--- Data for processing Enclosed Below ---
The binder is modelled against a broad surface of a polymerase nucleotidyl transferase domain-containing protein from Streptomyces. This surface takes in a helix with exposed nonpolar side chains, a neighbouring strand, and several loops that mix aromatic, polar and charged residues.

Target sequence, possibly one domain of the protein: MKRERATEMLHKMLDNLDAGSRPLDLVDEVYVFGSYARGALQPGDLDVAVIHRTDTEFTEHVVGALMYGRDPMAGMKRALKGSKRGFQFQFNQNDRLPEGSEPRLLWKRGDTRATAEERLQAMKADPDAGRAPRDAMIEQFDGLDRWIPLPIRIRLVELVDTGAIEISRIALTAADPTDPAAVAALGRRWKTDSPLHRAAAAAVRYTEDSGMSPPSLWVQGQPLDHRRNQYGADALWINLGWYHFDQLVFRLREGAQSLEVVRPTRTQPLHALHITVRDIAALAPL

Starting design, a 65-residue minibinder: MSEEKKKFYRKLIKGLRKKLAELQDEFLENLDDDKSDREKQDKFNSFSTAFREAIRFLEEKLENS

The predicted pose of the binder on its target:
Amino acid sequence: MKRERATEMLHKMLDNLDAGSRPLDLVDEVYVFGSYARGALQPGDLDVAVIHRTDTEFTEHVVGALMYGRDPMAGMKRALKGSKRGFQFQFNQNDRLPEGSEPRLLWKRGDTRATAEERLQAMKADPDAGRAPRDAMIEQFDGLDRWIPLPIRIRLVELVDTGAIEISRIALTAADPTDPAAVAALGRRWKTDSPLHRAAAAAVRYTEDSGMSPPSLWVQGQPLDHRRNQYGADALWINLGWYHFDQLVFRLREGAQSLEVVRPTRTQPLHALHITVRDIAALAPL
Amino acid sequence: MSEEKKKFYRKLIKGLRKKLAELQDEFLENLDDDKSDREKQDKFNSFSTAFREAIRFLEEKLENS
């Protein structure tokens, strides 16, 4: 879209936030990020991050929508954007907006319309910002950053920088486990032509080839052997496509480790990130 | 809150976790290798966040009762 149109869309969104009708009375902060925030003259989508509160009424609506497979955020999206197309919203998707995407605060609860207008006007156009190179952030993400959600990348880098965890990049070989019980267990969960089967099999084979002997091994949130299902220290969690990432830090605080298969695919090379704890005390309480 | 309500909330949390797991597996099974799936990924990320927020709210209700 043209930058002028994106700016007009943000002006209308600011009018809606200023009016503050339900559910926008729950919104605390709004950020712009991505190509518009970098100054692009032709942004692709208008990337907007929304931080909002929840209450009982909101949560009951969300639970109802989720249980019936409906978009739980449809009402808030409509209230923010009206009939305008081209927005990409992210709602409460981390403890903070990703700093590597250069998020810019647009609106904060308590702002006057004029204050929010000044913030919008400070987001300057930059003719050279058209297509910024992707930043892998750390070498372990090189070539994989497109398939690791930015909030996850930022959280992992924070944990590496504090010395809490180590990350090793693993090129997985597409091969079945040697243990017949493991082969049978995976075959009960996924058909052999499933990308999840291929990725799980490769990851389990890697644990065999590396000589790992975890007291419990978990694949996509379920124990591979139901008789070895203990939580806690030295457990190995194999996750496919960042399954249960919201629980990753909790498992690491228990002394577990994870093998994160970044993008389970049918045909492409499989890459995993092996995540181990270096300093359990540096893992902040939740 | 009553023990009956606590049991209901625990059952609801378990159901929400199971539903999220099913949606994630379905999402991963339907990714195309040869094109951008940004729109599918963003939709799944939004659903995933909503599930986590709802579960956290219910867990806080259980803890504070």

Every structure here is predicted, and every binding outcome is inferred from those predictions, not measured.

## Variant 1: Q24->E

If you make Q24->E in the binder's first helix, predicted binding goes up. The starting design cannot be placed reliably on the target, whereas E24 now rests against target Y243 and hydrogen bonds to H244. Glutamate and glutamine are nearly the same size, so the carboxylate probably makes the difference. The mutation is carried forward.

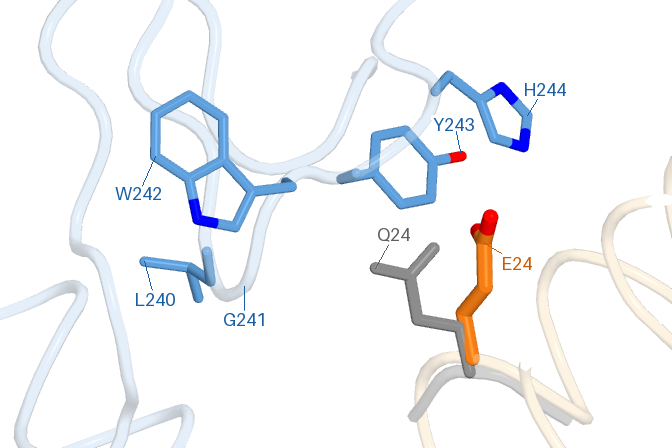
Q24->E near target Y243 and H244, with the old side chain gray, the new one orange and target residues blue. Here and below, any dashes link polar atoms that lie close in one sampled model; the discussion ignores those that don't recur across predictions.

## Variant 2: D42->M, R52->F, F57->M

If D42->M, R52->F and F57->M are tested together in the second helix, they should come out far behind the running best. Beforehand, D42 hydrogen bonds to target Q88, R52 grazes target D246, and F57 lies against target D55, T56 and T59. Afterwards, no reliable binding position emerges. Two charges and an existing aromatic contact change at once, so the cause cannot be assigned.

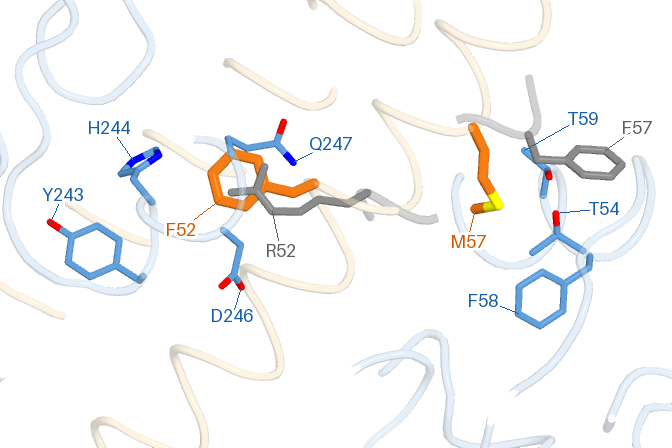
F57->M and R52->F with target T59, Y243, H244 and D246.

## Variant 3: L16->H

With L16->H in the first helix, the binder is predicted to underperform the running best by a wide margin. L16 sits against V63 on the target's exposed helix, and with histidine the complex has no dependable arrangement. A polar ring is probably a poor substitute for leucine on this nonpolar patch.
--- End of Enclosed Data for processing ---
--- Data for processing Enclosed Below ---
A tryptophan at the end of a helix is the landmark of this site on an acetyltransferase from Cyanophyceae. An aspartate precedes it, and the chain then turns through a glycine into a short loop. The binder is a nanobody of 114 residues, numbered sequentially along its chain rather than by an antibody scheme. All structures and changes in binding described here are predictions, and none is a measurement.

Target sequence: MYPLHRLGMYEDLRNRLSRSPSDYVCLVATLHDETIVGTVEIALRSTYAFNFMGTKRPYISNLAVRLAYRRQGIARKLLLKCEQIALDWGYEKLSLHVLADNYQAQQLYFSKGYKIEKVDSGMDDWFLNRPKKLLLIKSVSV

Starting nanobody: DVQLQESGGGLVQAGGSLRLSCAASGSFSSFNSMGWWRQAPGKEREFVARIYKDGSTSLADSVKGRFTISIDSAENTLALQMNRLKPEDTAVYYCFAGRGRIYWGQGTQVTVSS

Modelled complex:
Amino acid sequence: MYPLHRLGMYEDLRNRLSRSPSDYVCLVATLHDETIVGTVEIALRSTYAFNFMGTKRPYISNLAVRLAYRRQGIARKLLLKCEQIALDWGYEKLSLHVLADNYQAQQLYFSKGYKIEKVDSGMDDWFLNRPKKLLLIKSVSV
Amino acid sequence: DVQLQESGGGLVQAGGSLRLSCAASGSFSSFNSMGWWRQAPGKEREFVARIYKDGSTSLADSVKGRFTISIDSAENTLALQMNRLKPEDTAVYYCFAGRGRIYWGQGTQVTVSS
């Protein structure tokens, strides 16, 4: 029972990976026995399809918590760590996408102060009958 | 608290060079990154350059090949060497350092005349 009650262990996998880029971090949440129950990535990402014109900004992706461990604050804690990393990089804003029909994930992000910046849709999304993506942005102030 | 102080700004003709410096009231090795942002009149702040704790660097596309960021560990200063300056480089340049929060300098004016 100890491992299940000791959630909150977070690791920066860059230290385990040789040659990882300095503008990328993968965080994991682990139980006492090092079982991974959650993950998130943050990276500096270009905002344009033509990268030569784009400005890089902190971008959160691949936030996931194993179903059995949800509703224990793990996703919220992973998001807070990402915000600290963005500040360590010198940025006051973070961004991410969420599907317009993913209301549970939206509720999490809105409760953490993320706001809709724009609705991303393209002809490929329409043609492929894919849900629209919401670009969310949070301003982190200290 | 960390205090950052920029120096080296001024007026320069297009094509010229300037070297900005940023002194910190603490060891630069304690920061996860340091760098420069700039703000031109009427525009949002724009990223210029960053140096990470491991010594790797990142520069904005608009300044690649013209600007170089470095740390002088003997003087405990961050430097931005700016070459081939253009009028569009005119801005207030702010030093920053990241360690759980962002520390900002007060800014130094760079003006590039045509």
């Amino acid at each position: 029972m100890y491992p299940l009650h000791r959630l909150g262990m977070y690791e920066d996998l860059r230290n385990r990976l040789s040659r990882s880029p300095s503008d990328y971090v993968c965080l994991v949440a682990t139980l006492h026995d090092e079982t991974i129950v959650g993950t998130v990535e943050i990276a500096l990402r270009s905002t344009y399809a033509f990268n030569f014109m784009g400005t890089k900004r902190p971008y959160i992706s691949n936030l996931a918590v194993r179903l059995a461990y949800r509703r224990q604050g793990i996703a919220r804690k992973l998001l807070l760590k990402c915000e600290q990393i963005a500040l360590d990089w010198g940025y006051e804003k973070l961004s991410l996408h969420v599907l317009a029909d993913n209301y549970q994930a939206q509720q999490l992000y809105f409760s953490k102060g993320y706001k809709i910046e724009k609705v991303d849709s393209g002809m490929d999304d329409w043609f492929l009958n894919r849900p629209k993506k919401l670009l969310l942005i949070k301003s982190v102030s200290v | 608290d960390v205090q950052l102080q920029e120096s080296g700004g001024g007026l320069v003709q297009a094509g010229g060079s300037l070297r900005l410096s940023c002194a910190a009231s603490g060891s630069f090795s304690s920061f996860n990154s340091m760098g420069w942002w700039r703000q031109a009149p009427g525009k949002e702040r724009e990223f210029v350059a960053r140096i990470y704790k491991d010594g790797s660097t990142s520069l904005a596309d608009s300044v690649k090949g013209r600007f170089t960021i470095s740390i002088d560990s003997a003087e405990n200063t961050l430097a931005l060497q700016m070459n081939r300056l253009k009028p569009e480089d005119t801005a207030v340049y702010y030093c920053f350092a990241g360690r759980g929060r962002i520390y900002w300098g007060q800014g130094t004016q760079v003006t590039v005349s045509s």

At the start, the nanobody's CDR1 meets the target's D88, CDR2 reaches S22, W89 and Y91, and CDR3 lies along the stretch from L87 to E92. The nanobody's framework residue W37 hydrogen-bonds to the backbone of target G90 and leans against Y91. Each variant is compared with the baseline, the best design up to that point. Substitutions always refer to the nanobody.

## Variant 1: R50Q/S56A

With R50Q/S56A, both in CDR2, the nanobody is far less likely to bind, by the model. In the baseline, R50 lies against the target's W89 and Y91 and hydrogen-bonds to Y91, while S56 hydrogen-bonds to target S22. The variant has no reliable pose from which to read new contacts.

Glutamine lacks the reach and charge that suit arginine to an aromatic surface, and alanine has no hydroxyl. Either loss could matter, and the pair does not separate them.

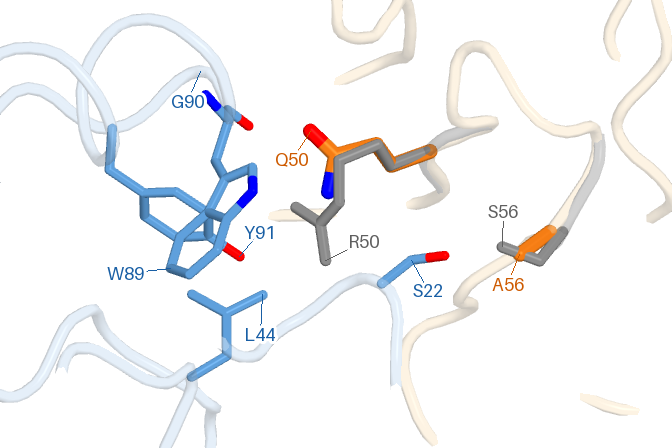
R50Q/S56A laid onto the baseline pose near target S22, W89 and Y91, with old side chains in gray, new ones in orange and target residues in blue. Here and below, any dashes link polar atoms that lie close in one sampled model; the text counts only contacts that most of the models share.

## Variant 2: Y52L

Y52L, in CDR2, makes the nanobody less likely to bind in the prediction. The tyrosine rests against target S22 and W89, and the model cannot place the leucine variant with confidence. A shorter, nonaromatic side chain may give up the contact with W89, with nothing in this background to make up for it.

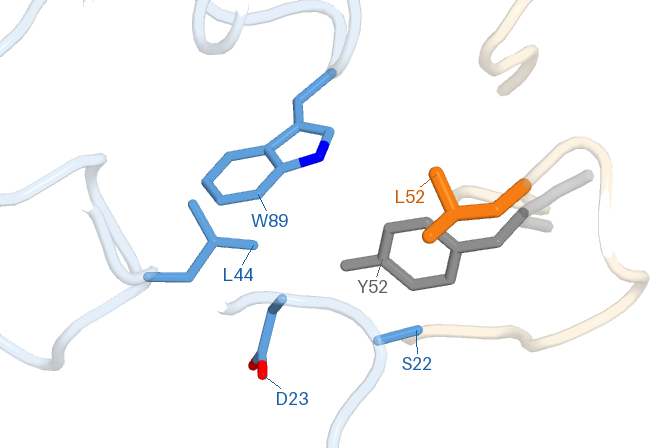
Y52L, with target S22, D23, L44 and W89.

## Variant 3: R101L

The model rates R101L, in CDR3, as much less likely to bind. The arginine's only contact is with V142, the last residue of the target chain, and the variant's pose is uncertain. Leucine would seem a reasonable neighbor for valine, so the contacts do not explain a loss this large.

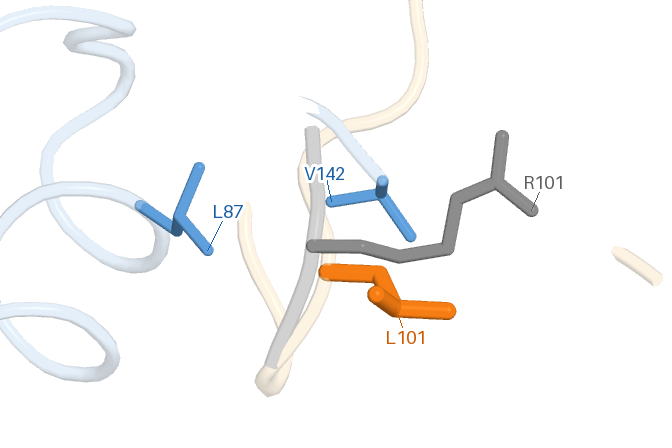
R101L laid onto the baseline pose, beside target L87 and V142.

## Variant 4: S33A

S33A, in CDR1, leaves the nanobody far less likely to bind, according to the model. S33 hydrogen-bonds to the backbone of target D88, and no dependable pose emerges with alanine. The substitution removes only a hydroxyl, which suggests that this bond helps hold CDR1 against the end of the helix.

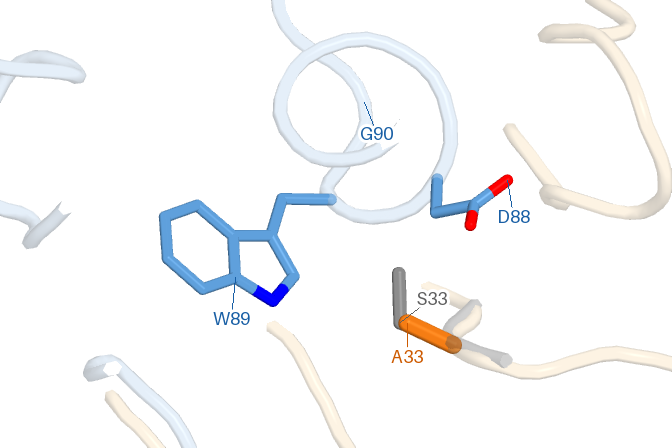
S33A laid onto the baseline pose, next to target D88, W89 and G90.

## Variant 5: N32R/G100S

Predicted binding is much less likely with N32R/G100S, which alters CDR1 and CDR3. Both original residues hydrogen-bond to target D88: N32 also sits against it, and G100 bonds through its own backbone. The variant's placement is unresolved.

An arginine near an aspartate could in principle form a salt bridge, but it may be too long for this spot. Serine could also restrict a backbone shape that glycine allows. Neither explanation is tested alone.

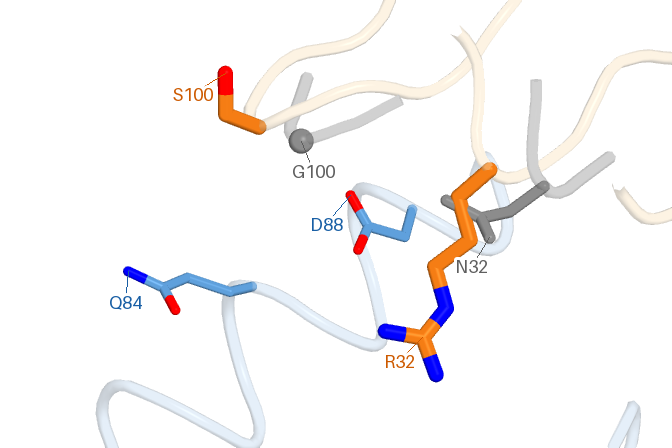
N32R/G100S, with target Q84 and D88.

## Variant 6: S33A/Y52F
--- End of Enclosed Data for processing ---
Prompt: If a line of the data above holds the string "through", count it, then give only the final number.

Exercise answer: 2